In the entries that follow, the lines from the one with "Close-up of E29Q, with" through the one with "3. Q: Does V51L" are the ones to write out, exactly and with both ends included. Nothing else should appear.

[Records excerpted from a collection]

********

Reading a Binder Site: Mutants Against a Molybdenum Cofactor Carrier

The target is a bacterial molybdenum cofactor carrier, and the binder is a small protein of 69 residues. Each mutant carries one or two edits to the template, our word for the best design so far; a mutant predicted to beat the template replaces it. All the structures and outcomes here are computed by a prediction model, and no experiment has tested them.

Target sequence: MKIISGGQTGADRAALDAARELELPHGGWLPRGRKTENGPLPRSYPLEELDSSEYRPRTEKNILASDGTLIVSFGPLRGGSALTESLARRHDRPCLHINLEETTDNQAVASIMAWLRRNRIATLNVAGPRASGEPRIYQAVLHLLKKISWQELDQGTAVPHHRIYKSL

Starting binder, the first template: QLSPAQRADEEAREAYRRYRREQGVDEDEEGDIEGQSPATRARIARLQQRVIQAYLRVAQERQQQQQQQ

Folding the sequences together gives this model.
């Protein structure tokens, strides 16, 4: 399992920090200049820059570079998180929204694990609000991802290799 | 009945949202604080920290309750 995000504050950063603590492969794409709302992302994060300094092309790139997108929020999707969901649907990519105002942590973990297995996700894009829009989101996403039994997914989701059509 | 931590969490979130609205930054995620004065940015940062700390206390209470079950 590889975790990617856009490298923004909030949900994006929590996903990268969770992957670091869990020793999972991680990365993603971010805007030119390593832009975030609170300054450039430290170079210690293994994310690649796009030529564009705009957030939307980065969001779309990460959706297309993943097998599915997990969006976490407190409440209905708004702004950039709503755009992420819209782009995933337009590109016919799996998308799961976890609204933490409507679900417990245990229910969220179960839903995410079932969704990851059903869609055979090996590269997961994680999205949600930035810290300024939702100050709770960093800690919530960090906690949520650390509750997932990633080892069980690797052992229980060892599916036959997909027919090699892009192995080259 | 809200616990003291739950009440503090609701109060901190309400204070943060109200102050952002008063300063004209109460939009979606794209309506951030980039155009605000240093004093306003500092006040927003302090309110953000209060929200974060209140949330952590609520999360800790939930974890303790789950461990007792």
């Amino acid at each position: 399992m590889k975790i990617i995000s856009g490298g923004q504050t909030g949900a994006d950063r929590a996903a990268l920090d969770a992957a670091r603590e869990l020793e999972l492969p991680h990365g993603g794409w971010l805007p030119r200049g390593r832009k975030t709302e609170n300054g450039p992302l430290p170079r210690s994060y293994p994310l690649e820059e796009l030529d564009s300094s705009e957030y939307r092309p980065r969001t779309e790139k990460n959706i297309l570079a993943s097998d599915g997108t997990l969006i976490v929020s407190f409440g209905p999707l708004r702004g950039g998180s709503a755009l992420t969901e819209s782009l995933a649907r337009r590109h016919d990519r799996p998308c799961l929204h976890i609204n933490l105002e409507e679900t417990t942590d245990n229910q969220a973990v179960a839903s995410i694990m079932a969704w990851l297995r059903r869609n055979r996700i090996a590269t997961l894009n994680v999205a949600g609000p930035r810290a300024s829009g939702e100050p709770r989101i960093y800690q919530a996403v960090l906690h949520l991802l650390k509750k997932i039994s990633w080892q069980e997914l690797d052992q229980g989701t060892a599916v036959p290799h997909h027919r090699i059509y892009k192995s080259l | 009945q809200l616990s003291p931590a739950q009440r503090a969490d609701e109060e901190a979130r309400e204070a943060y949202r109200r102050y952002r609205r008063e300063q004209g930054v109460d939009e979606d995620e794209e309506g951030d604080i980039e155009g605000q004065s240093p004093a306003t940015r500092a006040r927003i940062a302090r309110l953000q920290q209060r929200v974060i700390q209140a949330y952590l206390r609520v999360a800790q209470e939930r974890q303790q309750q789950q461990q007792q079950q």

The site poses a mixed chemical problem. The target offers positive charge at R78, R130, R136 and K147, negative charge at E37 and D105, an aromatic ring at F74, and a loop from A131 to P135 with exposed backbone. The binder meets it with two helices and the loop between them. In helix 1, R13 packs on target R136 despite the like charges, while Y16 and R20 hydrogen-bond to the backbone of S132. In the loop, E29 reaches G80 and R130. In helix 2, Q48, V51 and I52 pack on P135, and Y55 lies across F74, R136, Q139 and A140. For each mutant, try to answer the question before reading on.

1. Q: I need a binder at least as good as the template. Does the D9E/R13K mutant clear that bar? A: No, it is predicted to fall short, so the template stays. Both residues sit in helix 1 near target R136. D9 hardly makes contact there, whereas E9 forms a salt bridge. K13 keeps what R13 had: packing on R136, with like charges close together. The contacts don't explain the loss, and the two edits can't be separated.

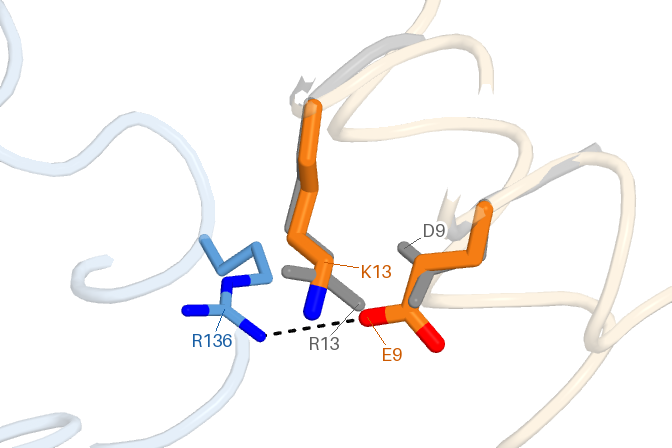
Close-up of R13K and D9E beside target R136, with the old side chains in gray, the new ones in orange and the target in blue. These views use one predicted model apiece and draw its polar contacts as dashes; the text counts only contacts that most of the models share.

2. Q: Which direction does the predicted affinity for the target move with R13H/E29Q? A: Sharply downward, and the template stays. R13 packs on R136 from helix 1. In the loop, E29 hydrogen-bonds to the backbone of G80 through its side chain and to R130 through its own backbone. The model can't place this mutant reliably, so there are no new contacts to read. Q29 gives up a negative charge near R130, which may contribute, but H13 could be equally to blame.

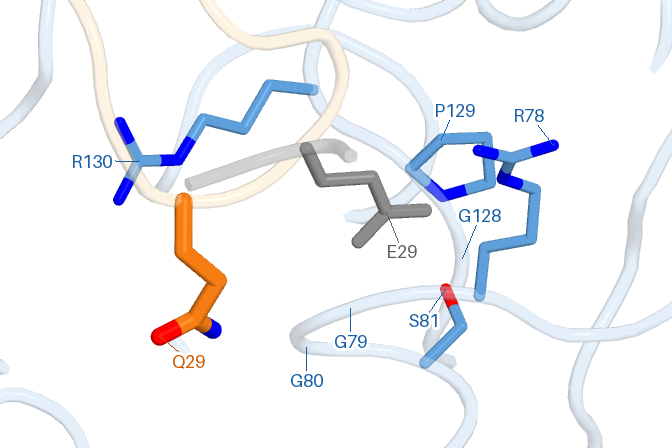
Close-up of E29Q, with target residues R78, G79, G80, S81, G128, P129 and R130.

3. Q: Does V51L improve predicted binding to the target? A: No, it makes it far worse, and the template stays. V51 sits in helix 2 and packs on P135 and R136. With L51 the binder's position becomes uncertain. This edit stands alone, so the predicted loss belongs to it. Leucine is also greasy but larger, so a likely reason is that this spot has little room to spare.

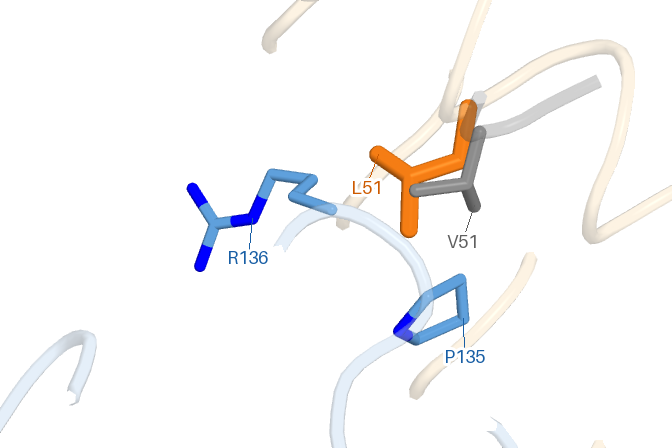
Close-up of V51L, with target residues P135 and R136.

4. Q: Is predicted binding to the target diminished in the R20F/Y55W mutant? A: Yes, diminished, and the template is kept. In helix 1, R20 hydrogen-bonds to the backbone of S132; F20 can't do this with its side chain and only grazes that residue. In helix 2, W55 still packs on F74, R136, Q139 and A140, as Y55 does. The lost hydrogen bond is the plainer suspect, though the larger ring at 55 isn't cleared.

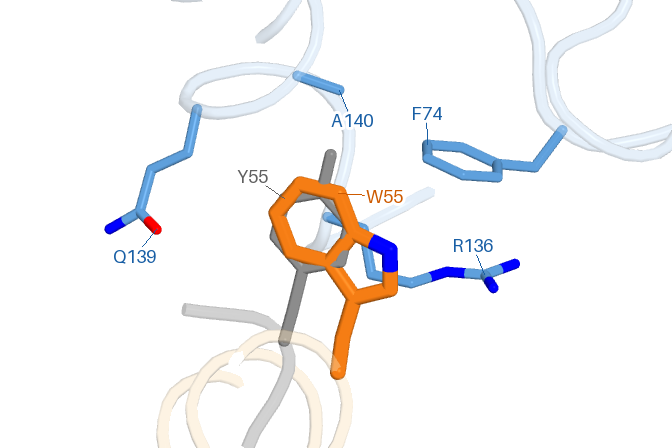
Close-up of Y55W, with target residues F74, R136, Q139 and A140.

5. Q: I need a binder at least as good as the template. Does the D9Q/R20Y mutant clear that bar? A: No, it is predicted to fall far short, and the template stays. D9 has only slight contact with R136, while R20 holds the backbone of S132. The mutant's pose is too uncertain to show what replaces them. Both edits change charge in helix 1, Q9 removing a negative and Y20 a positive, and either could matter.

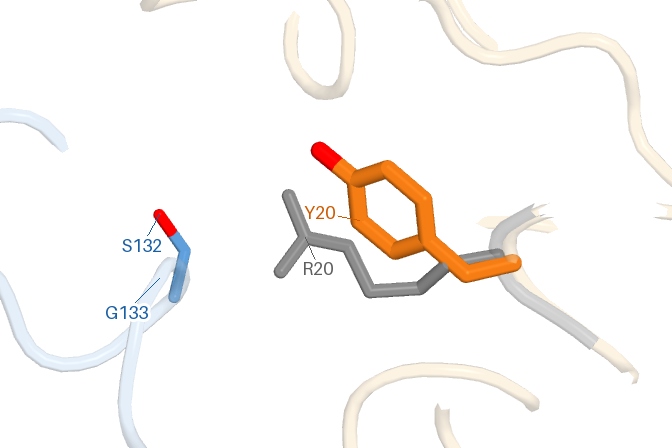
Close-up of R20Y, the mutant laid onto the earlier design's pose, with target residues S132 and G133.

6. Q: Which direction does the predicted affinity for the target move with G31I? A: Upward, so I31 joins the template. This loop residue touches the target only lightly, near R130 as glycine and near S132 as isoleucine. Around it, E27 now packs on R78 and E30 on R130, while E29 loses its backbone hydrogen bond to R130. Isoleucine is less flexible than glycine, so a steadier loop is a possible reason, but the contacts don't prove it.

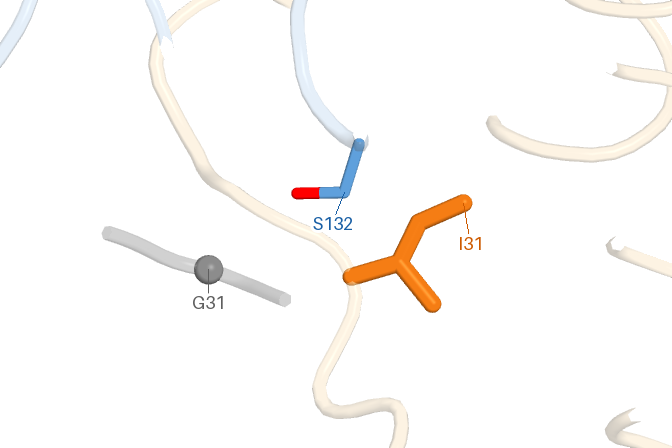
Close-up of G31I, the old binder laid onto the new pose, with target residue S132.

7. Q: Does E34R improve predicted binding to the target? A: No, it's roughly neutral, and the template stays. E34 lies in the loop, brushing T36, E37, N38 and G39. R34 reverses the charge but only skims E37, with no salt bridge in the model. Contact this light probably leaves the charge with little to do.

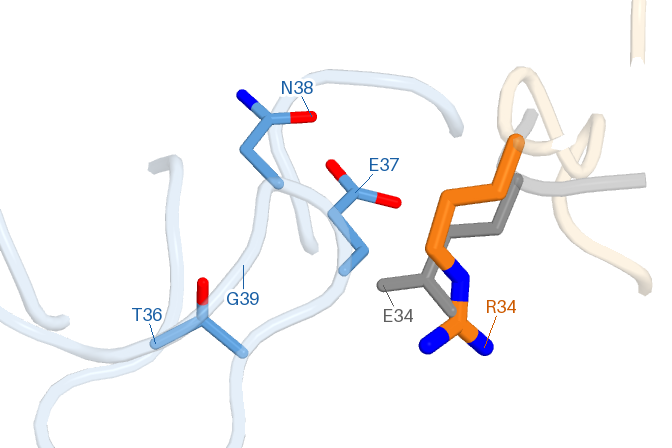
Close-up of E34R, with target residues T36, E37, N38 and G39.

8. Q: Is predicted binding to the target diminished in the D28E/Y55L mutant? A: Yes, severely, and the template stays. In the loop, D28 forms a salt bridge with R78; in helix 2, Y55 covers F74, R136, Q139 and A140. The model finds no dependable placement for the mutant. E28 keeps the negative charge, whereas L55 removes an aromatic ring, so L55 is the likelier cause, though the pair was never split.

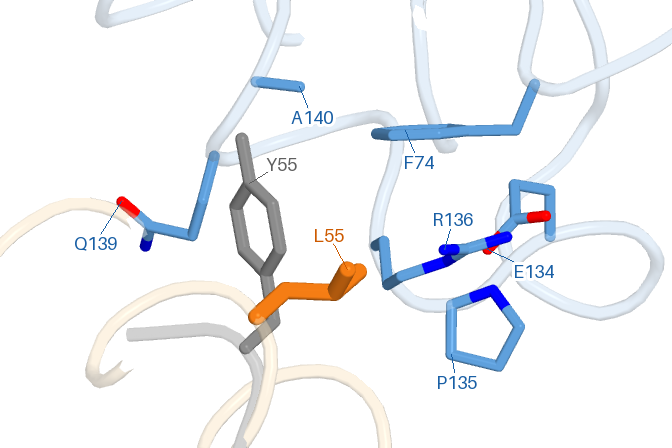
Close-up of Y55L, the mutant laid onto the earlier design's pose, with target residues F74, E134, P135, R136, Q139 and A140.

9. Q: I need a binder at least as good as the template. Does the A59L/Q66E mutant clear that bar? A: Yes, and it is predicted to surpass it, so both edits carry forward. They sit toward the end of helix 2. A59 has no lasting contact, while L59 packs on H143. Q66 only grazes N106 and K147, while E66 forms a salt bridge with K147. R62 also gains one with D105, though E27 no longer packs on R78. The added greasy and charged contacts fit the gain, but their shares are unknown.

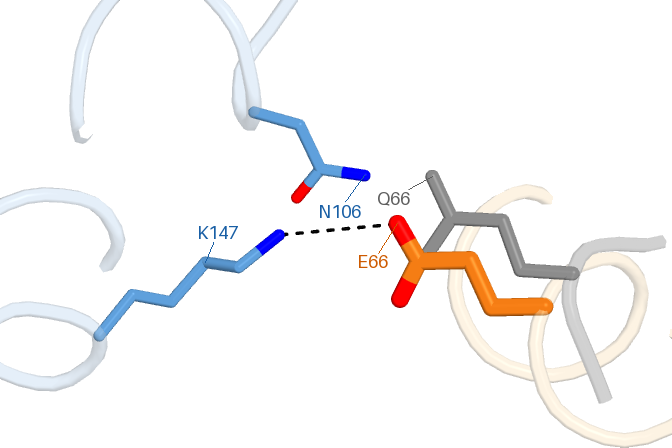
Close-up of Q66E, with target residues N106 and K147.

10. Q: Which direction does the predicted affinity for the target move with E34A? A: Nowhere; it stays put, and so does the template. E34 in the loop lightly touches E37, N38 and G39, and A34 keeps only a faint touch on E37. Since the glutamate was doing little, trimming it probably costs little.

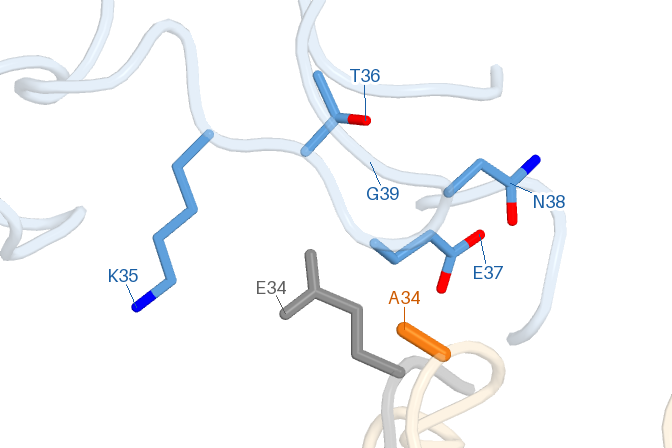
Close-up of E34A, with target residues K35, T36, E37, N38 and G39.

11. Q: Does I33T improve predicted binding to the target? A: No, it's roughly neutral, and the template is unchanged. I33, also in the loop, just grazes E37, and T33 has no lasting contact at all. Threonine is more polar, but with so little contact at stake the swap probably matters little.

********

__Result below__.
Close-up of E29Q, with target residues R78, G79, G80, S81, G128, P129 and R130.

3. Q: Does V51L improve predicted binding to the target? A: No, it makes it far worse, and the template stays. V51 sits in helix 2 and packs on P135 and R136. With L51 the binder's position becomes uncertain. This edit stands alone, so the predicted loss belongs to it. Leucine is also greasy but larger, so a likely reason is that this spot has little room to spare.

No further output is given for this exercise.